§ Exercise
What is needed is a word-for-word copy of the lines below from the one with "E85K laid onto" through the one with "N56R with the target's S3, V5, N22 and H24.", both included, with every picture left out.

*** Block opens ***

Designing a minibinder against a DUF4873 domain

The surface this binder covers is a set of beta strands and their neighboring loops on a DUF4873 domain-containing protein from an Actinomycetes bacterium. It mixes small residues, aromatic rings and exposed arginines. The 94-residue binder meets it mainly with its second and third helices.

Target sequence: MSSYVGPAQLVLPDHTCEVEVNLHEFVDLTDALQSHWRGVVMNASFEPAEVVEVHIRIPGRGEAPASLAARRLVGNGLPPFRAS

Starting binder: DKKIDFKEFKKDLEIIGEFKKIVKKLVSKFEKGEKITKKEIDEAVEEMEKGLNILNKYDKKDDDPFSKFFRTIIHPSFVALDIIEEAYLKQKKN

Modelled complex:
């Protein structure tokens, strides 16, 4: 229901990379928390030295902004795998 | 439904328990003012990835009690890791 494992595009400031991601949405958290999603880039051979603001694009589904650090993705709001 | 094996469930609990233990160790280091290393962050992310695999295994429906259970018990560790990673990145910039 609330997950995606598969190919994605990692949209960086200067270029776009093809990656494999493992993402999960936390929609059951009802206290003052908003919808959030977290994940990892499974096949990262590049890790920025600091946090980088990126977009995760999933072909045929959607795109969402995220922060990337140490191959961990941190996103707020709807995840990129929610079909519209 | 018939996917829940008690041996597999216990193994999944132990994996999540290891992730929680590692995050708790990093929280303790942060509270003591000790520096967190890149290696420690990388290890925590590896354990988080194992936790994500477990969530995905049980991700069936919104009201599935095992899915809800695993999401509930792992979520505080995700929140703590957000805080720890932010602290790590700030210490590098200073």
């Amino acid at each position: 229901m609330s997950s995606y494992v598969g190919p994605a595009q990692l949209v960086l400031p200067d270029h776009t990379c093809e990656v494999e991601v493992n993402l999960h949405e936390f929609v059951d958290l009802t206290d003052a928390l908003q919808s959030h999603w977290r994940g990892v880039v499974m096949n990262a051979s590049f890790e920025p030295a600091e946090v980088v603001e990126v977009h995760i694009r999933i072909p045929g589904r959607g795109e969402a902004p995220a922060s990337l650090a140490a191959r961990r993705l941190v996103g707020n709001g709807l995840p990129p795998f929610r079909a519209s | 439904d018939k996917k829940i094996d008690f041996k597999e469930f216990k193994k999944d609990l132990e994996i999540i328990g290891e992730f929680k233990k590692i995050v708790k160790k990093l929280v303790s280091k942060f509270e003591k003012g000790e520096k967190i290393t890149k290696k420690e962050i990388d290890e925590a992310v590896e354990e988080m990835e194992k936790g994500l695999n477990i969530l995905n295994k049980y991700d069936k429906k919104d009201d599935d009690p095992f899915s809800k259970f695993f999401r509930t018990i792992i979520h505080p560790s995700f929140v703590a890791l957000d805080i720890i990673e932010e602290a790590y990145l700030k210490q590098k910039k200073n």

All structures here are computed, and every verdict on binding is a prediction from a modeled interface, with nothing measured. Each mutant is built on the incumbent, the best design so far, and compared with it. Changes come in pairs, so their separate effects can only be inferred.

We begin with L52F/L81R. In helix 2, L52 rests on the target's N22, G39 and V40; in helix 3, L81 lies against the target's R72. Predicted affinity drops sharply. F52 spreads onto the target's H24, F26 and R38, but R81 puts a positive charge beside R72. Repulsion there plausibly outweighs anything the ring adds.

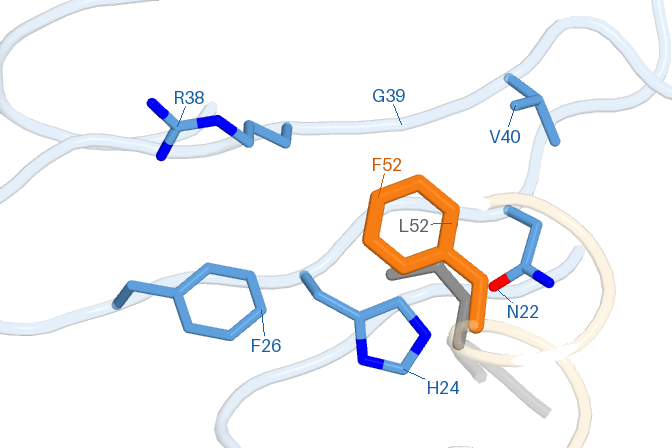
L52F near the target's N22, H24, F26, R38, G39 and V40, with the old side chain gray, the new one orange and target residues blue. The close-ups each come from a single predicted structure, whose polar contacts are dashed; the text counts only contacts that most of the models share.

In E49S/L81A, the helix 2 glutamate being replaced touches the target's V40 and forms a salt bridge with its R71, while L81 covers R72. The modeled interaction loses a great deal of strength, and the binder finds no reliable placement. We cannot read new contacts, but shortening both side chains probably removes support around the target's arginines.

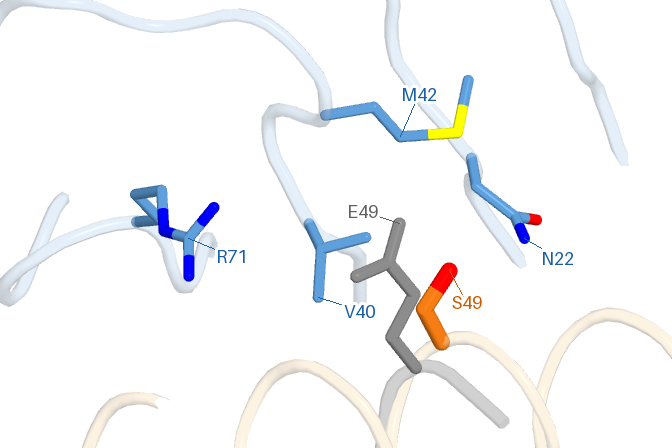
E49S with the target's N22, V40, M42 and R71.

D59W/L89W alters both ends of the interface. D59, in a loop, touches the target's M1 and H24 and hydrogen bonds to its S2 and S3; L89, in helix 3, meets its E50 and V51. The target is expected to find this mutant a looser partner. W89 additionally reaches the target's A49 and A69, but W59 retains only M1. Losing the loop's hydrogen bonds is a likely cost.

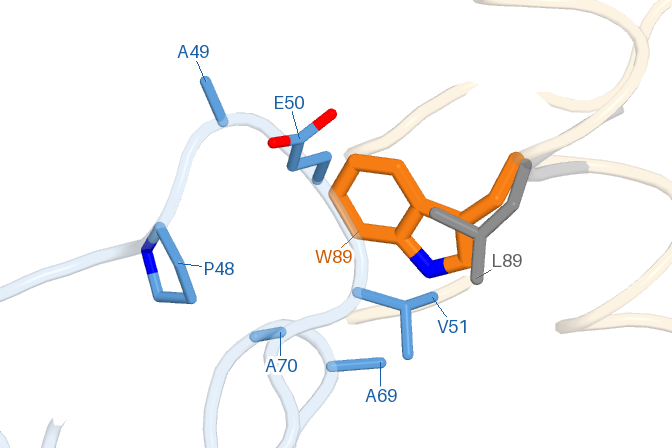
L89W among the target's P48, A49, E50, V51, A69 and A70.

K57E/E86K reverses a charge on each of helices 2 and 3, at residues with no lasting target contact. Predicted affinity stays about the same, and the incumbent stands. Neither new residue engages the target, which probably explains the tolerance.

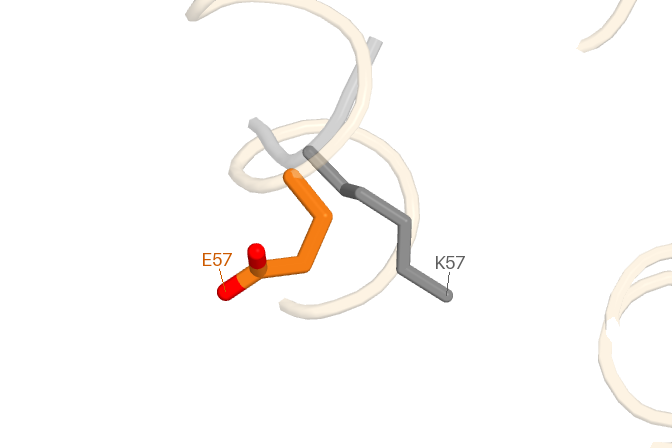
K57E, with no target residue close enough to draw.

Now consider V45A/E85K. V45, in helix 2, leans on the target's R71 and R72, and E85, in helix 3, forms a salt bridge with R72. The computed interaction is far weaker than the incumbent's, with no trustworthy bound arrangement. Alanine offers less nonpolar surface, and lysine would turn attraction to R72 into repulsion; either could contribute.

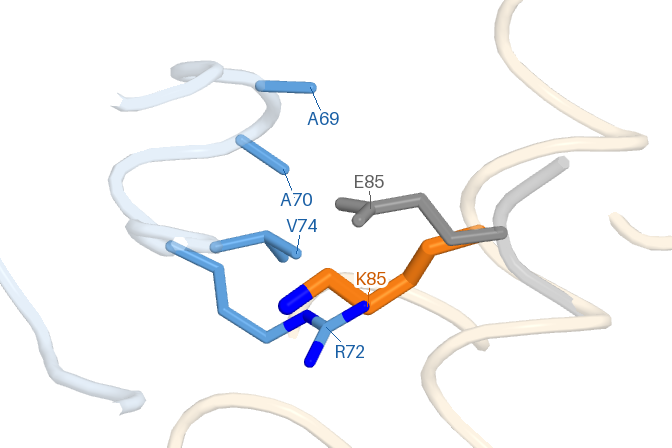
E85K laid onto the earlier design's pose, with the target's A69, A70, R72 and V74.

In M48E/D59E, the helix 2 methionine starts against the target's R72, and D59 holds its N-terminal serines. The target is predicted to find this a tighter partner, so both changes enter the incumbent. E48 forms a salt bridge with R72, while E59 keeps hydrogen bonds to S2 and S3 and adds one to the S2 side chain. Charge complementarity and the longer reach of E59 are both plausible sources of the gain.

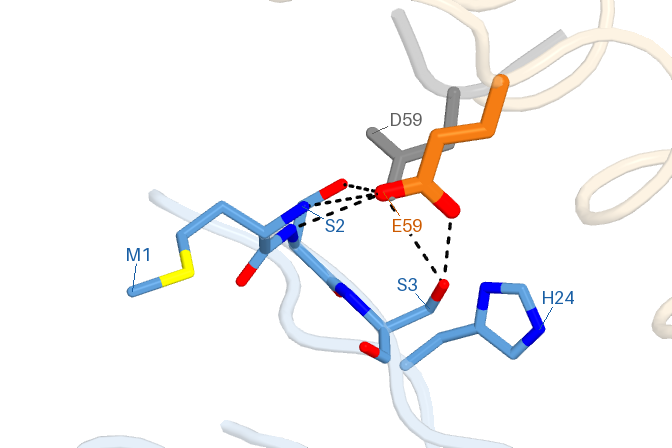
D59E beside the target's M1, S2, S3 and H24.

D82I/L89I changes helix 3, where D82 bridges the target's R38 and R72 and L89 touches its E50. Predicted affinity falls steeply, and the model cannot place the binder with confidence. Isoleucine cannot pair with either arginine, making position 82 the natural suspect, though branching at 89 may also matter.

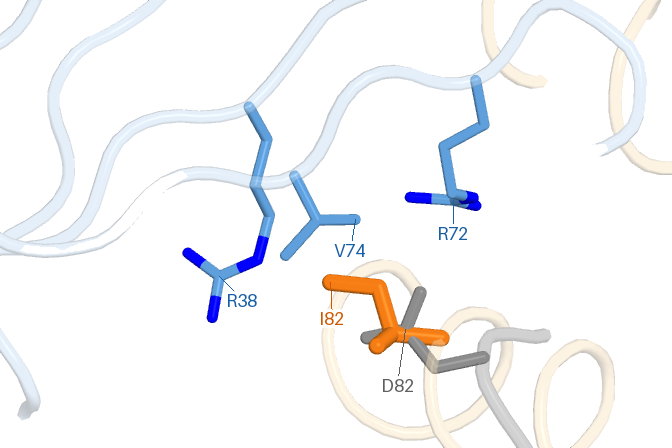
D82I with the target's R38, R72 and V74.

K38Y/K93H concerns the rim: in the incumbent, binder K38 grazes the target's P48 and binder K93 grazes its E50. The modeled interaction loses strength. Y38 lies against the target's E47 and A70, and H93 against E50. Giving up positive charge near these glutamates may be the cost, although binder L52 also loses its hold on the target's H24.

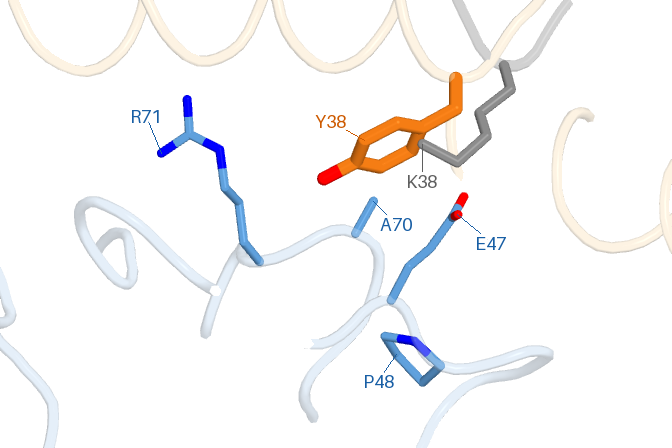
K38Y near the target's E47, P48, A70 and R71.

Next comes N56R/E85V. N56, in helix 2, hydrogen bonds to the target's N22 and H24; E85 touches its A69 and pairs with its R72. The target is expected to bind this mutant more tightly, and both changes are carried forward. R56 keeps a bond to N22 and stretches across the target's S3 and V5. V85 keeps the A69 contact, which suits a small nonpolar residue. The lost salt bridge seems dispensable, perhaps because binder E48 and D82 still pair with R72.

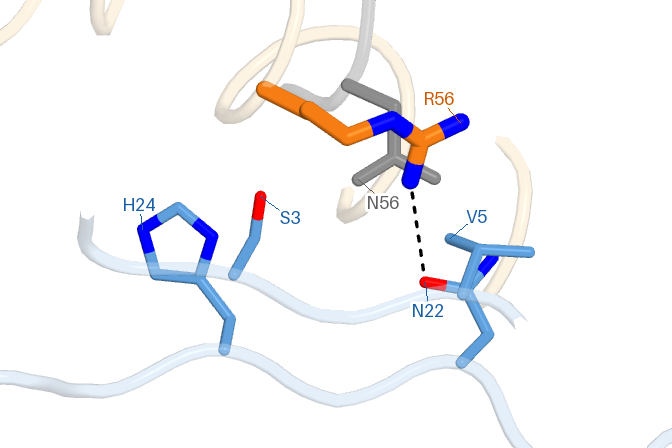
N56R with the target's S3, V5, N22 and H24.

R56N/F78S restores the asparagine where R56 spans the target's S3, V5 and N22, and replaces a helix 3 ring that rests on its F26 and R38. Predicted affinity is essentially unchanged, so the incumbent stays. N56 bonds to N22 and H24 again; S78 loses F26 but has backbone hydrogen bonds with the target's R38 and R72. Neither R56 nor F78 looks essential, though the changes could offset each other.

*** Block closes ***

§ Solution for this task
E85K laid onto the earlier design's pose, with the target's A69, A70, R72 and V74.

In M48E/D59E, the helix 2 methionine starts against the target's R72, and D59 holds its N-terminal serines. The target is predicted to find this a tighter partner, so both changes enter the incumbent. E48 forms a salt bridge with R72, while E59 keeps hydrogen bonds to S2 and S3 and adds one to the S2 side chain. Charge complementarity and the longer reach of E59 are both plausible sources of the gain.

D59E beside the target's M1, S2, S3 and H24.

D82I/L89I changes helix 3, where D82 bridges the target's R38 and R72 and L89 touches its E50. Predicted affinity falls steeply, and the model cannot place the binder with confidence. Isoleucine cannot pair with either arginine, making position 82 the natural suspect, though branching at 89 may also matter.

D82I with the target's R38, R72 and V74.

K38Y/K93H concerns the rim: in the incumbent, binder K38 grazes the target's P48 and binder K93 grazes its E50. The modeled interaction loses strength. Y38 lies against the target's E47 and A70, and H93 against E50. Giving up positive charge near these glutamates may be the cost, although binder L52 also loses its hold on the target's H24.

K38Y near the target's E47, P48, A70 and R71.

Next comes N56R/E85V. N56, in helix 2, hydrogen bonds to the target's N22 and H24; E85 touches its A69 and pairs with its R72. The target is expected to bind this mutant more tightly, and both changes are carried forward. R56 keeps a bond to N22 and stretches across the target's S3 and V5. V85 keeps the A69 contact, which suits a small nonpolar residue. The lost salt bridge seems dispensable, perhaps because binder E48 and D82 still pair with R72.

N56R with the target's S3, V5, N22 and H24.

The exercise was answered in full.